* What you will do
Transcribe, exactly and without pictures, the lines below from the line with "User: Does L65F+D70I" to the line with "User: Would the", both ends included, and no others.

* Supplied records
[Start of Attachment]
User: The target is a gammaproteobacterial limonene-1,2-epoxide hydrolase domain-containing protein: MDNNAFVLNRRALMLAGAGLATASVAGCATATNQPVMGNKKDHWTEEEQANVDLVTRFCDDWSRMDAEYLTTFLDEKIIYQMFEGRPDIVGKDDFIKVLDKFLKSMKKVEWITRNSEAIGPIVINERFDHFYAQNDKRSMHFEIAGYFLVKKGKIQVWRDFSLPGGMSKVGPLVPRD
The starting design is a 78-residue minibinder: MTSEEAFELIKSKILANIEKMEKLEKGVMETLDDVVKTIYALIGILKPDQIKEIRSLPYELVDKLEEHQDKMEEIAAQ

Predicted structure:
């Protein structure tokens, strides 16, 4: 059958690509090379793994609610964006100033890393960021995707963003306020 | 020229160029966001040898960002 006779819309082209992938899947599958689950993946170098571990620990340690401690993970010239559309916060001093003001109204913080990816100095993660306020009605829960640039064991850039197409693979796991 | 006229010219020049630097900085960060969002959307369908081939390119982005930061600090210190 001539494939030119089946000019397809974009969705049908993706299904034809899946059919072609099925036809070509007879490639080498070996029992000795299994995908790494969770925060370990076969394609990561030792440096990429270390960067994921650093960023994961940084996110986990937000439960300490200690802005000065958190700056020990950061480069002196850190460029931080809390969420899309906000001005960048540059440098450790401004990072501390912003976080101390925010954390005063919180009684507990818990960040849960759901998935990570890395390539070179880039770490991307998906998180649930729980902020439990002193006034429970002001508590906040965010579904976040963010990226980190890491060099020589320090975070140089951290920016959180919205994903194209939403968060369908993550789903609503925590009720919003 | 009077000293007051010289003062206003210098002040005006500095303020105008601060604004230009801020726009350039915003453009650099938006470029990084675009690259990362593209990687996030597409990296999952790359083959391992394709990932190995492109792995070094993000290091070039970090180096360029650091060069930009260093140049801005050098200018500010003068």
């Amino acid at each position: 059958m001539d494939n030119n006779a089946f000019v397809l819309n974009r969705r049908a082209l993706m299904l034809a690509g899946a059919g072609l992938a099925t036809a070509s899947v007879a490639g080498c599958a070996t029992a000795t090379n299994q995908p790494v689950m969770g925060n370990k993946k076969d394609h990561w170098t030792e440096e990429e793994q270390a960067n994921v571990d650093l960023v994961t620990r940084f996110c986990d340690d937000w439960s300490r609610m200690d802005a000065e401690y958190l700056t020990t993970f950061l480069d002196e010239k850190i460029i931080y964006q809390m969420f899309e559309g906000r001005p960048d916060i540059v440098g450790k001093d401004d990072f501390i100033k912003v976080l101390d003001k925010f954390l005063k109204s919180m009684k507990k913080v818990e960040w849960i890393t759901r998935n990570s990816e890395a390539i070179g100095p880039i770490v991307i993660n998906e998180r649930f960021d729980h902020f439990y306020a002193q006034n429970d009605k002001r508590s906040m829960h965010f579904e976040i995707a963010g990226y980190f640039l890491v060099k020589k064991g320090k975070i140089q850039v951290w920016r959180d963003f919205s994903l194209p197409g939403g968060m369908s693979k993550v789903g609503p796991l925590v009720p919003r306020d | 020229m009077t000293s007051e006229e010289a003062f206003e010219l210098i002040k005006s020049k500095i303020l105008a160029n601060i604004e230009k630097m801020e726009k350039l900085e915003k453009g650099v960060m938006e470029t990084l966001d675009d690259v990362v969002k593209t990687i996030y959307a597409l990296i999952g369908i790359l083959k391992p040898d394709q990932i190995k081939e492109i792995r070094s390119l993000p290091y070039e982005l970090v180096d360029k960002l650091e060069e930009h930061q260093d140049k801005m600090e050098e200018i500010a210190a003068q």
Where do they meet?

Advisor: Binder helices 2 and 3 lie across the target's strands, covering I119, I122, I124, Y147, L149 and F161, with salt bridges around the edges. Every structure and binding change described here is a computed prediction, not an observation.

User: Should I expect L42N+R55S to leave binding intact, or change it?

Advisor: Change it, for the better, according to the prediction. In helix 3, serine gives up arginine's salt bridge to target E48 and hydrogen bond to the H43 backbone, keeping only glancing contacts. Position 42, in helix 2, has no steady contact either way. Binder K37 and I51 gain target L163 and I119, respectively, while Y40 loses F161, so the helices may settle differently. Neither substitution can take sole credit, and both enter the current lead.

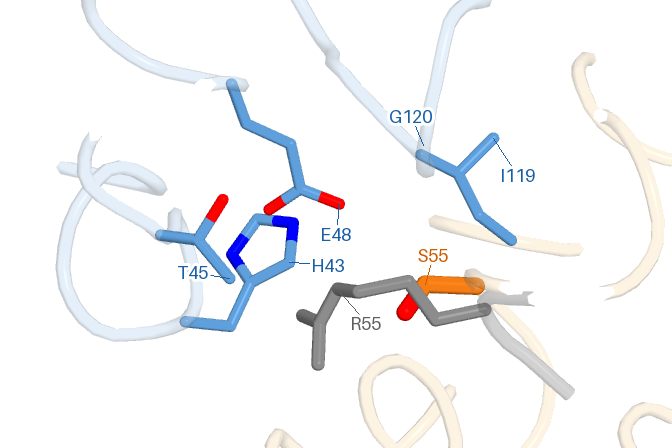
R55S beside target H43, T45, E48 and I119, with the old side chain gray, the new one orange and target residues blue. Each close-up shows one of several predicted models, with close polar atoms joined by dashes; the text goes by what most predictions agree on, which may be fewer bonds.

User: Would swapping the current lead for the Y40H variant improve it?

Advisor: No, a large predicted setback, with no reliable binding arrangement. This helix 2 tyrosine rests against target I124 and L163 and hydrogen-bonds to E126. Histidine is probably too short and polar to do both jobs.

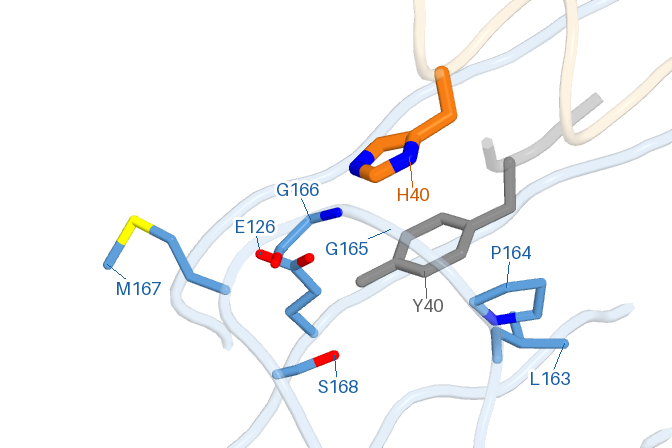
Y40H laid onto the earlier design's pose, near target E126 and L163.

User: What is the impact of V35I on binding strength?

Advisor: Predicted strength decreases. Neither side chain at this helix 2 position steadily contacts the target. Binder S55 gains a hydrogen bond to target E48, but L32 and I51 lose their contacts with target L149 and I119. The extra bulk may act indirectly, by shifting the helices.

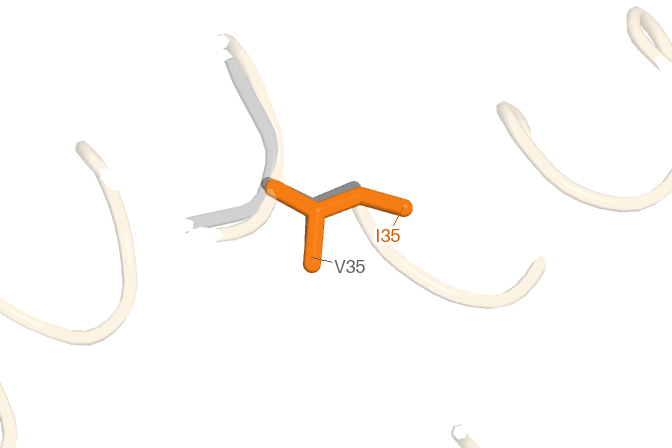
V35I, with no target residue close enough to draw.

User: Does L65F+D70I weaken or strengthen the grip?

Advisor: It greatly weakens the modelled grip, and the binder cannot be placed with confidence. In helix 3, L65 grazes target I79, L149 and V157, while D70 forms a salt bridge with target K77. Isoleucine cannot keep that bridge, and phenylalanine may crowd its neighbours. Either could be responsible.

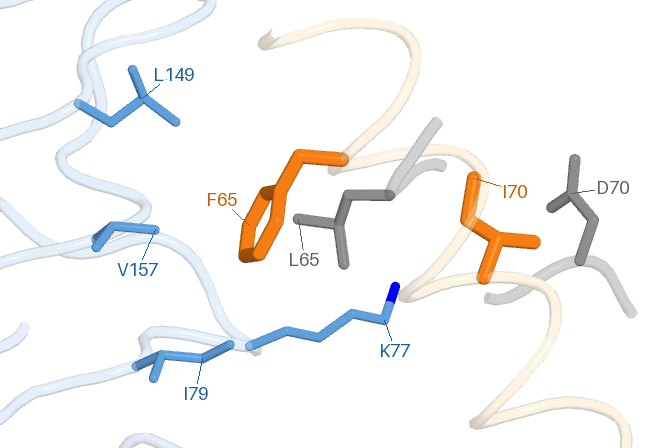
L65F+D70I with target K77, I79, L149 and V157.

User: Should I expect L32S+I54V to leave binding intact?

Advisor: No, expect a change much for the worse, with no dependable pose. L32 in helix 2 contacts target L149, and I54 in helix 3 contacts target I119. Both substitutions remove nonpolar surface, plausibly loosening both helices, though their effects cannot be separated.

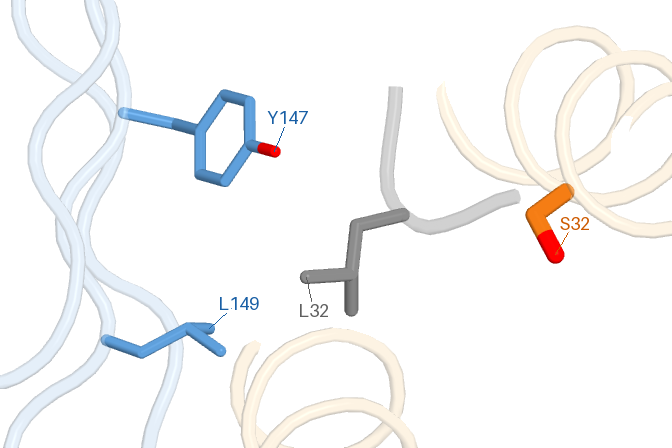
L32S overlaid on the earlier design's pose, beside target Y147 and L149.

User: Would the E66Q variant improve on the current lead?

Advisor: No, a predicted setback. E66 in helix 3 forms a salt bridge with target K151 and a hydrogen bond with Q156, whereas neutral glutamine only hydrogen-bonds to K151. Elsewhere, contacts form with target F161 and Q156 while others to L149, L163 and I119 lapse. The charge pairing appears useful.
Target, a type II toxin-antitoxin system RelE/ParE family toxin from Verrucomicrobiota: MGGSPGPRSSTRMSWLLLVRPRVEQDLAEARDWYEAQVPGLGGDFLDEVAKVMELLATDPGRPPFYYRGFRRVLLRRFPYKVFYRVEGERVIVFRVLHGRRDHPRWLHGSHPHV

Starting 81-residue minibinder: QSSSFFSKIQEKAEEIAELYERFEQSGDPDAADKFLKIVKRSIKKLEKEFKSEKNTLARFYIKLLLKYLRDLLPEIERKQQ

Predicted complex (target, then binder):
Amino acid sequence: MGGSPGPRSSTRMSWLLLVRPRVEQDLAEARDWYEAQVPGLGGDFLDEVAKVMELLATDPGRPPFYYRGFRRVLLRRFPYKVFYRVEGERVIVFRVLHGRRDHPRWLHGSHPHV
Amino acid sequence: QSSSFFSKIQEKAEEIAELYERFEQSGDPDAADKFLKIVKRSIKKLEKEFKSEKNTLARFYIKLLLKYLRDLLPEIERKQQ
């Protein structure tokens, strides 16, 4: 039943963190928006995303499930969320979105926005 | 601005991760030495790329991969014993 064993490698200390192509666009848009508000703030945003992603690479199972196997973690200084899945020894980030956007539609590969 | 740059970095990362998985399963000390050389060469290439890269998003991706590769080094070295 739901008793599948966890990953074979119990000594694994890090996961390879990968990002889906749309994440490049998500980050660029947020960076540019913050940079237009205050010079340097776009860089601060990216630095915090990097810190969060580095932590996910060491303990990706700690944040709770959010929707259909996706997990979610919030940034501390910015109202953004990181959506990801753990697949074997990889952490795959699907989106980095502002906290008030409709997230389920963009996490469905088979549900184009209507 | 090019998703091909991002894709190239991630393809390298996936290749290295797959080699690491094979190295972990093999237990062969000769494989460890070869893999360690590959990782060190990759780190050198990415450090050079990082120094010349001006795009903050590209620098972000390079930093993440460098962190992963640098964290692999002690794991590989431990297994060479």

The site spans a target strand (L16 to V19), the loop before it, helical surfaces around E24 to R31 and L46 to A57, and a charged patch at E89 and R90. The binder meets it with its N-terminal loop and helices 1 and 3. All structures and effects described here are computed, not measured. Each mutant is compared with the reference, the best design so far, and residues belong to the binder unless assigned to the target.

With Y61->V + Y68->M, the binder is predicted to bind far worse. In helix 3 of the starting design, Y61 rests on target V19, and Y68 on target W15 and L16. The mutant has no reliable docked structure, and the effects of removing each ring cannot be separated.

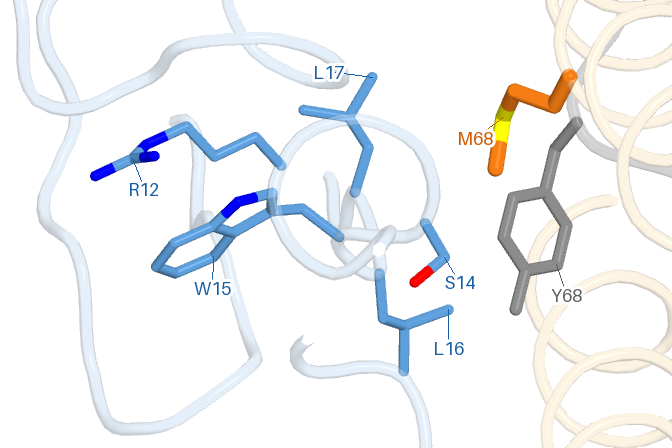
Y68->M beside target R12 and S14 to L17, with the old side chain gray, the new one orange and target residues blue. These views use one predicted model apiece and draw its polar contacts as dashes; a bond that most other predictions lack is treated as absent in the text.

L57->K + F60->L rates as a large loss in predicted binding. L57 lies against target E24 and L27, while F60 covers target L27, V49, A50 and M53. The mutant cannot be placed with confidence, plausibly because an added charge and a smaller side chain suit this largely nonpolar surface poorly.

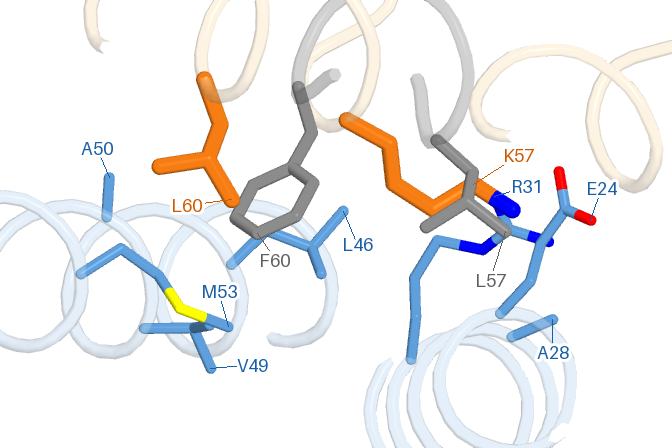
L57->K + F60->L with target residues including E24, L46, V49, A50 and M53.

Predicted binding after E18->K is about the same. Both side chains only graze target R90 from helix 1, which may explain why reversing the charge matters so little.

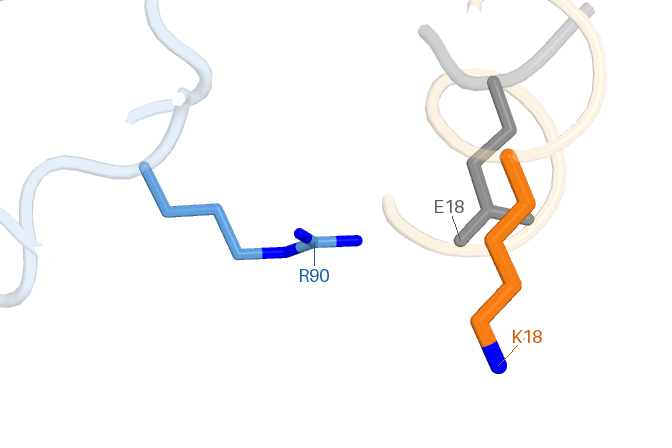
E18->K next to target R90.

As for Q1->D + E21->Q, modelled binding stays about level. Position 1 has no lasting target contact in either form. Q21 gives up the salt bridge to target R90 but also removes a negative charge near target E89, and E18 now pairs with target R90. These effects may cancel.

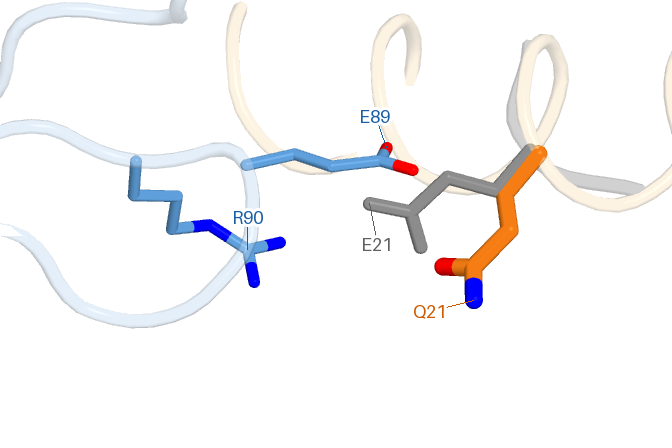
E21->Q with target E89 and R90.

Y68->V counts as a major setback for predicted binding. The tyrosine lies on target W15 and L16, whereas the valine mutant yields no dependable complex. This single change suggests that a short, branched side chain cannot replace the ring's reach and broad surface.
[End of Attachment]
* Exercise result
User: Does L65F+D70I weaken or strengthen the grip?

Advisor: It greatly weakens the modelled grip, and the binder cannot be placed with confidence. In helix 3, L65 grazes target I79, L149 and V157, while D70 forms a salt bridge with target K77. Isoleucine cannot keep that bridge, and phenylalanine may crowd its neighbours. Either could be responsible.

L65F+D70I with target K77, I79, L149 and V157.

User: Should I expect L32S+I54V to leave binding intact?

Advisor: No, expect a change much for the worse, with no dependable pose. L32 in helix 2 contacts target L149, and I54 in helix 3 contacts target I119. Both substitutions remove nonpolar surface, plausibly loosening both helices, though their effects cannot be separated.

L32S overlaid on the earlier design's pose, beside target Y147 and L149.

User: Would the E66Q variant improve on the current lead?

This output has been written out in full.